** Opening Supplied data block **

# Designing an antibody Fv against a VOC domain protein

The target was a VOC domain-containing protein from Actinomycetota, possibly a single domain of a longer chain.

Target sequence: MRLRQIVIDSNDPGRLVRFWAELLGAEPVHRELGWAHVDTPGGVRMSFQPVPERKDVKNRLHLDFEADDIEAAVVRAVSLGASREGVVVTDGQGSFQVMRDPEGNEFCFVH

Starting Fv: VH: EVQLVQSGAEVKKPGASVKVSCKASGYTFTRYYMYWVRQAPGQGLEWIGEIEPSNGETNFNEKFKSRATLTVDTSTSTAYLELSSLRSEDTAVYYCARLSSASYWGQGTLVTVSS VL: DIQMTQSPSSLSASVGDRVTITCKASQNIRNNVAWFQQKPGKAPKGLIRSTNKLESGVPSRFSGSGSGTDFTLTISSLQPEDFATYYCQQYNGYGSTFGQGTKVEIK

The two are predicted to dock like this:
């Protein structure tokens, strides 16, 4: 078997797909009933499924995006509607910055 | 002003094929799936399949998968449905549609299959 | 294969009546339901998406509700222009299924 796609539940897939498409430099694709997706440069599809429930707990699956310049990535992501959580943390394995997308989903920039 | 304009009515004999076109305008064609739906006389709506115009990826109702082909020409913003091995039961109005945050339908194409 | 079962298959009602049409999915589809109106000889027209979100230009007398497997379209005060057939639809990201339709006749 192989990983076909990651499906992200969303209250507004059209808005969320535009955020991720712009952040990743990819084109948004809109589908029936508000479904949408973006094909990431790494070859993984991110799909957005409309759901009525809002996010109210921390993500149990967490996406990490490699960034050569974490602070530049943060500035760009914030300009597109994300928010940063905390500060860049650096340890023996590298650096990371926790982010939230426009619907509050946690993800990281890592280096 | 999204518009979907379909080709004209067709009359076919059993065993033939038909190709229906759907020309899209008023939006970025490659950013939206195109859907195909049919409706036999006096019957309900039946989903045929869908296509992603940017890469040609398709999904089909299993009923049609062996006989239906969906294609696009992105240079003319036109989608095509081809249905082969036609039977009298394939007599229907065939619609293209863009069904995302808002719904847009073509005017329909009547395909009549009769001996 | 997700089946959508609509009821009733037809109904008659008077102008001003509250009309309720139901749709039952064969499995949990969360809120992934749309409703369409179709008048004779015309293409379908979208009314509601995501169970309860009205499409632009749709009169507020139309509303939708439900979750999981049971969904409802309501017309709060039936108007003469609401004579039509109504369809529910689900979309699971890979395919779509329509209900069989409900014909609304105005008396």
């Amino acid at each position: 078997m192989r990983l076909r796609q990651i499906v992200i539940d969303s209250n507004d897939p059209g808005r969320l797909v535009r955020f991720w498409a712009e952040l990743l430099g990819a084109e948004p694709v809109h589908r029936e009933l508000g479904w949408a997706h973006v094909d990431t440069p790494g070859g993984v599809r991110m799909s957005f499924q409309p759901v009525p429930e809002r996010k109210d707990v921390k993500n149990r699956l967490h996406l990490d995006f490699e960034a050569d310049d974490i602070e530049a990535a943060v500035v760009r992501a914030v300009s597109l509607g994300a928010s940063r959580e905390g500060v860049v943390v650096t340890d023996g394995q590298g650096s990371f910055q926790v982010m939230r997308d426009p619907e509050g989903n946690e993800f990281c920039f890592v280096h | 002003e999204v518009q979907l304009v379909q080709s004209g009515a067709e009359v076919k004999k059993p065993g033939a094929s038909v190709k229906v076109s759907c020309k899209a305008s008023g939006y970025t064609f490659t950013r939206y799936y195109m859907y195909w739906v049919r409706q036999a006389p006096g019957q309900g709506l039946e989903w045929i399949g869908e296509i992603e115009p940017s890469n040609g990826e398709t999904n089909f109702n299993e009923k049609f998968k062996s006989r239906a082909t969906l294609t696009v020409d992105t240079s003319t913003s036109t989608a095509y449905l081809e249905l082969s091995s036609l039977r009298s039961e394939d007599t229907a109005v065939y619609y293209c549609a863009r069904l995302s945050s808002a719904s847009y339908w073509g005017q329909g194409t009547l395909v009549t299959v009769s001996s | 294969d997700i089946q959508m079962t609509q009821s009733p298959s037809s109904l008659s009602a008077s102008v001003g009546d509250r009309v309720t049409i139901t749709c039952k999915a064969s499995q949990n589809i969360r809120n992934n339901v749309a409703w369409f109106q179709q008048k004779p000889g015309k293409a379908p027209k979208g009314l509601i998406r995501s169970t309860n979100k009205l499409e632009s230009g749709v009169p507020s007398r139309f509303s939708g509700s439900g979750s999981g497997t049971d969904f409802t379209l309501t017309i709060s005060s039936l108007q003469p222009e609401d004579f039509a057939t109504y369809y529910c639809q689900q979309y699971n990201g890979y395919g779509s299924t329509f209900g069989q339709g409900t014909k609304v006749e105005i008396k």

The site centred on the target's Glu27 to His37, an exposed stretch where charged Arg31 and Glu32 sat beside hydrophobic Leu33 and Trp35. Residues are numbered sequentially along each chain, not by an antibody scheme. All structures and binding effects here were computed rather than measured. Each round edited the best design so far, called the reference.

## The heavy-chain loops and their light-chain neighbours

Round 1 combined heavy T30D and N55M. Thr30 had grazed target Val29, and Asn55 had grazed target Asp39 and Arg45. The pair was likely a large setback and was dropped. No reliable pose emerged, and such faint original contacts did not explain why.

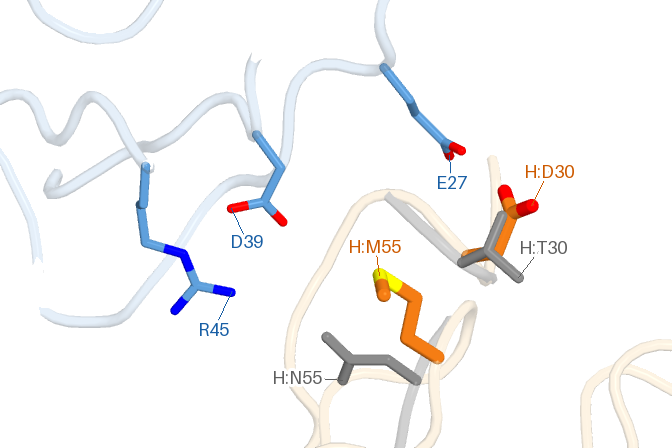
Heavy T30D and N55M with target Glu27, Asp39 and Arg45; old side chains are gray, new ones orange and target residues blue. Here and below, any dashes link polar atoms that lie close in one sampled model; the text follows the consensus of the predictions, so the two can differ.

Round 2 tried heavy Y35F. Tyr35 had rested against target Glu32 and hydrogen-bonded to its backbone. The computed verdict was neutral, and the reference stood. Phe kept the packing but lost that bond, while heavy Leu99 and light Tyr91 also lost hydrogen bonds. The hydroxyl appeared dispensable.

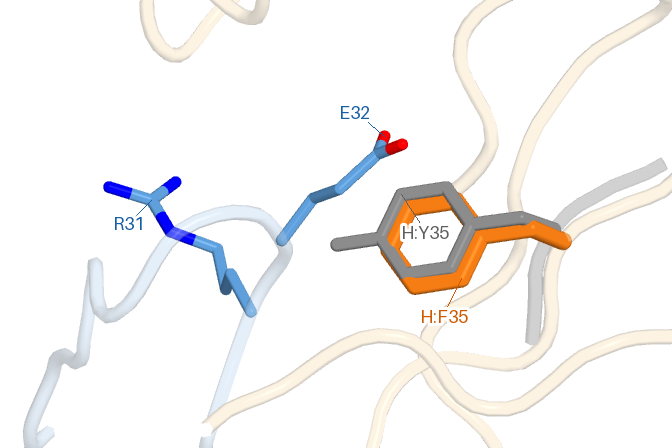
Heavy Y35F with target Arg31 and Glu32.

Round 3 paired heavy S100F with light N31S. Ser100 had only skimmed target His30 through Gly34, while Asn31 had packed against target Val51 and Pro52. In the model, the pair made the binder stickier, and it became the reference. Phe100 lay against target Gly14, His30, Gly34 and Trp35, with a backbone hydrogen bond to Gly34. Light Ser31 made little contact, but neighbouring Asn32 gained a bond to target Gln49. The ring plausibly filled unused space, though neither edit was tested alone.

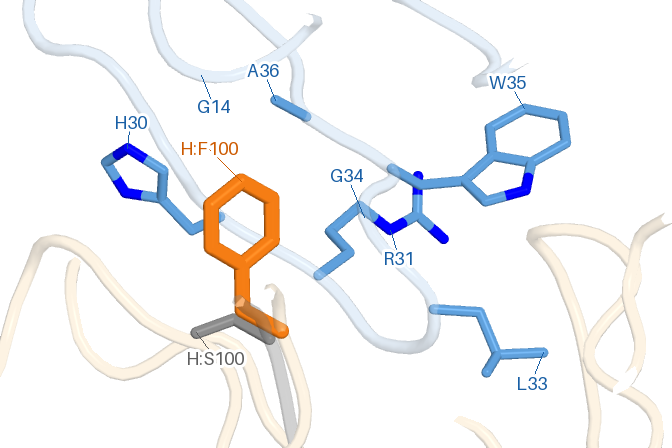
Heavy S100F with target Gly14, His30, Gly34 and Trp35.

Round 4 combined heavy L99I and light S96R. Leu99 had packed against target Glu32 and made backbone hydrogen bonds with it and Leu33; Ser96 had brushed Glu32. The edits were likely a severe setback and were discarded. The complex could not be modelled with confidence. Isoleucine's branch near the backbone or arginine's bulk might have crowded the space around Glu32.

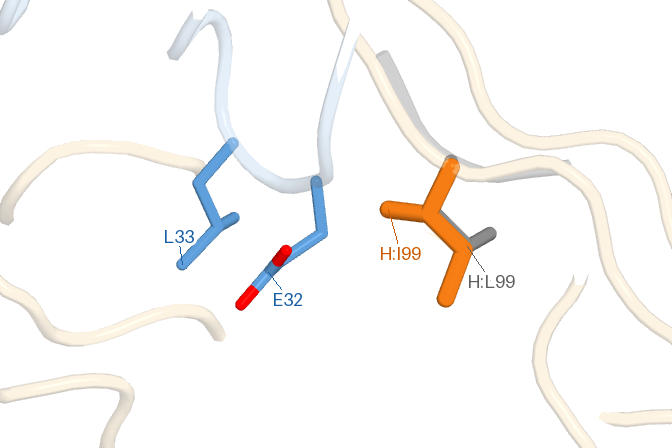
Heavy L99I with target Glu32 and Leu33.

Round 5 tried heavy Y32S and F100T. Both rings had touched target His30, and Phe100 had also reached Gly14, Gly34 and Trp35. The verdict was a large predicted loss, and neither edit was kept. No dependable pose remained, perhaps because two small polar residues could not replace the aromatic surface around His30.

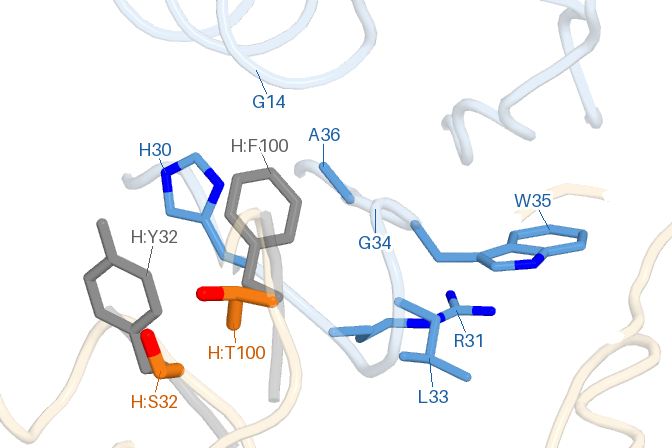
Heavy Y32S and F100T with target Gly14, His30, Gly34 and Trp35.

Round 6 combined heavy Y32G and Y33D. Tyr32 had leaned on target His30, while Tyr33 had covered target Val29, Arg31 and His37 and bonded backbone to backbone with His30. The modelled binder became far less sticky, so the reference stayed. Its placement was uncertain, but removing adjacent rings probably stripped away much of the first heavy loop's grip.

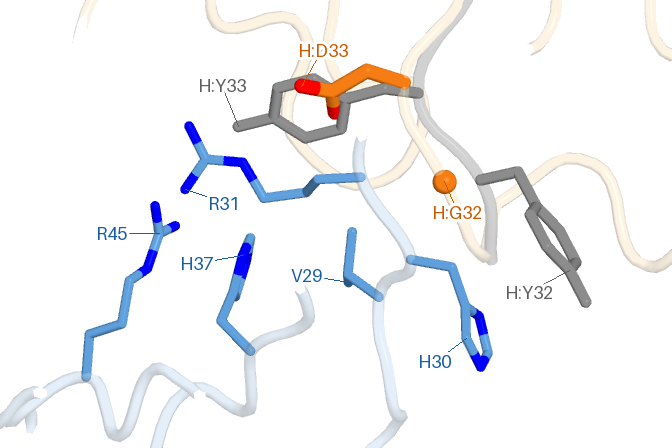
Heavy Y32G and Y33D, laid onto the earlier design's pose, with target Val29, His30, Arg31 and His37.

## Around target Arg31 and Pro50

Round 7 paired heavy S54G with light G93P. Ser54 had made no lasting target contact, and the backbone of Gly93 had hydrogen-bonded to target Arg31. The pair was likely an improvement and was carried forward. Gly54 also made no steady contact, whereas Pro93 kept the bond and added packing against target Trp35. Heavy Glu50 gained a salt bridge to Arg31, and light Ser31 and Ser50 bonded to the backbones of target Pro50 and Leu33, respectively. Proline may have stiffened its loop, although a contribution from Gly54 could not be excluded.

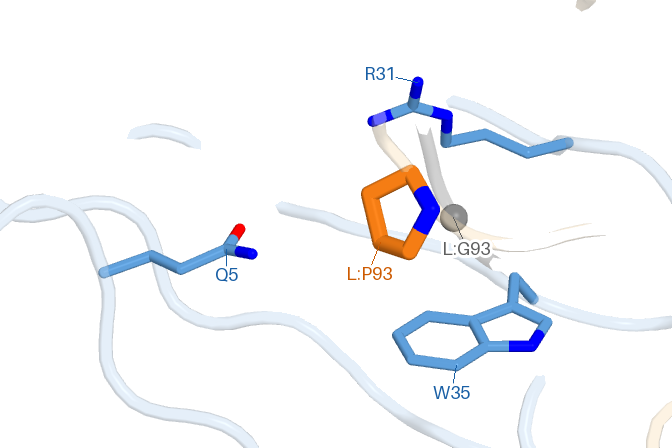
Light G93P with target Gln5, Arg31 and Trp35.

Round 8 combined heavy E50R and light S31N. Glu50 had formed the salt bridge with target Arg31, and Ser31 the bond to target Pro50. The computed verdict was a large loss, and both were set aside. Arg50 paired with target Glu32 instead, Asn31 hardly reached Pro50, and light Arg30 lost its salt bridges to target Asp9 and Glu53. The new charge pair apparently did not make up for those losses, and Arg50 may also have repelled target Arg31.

** Closing Supplied data block **

▶ Required work:
Pictures are to be left out. Write out only the lines above starting at the one with "Round 5 tried" and ending at the one with "Heavy Y32S and F100T with", both lines included, exactly.

▶ Answer space:
Round 5 tried heavy Y32S and F100T. Both rings had touched target His30, and Phe100 had also reached Gly14, Gly34 and Trp35. The verdict was a large predicted loss, and neither edit was kept. No dependable pose remained, perhaps because two small polar residues could not replace the aromatic surface around His30.

Heavy Y32S and F100T with target Gly14, His30, Gly34 and Trp35.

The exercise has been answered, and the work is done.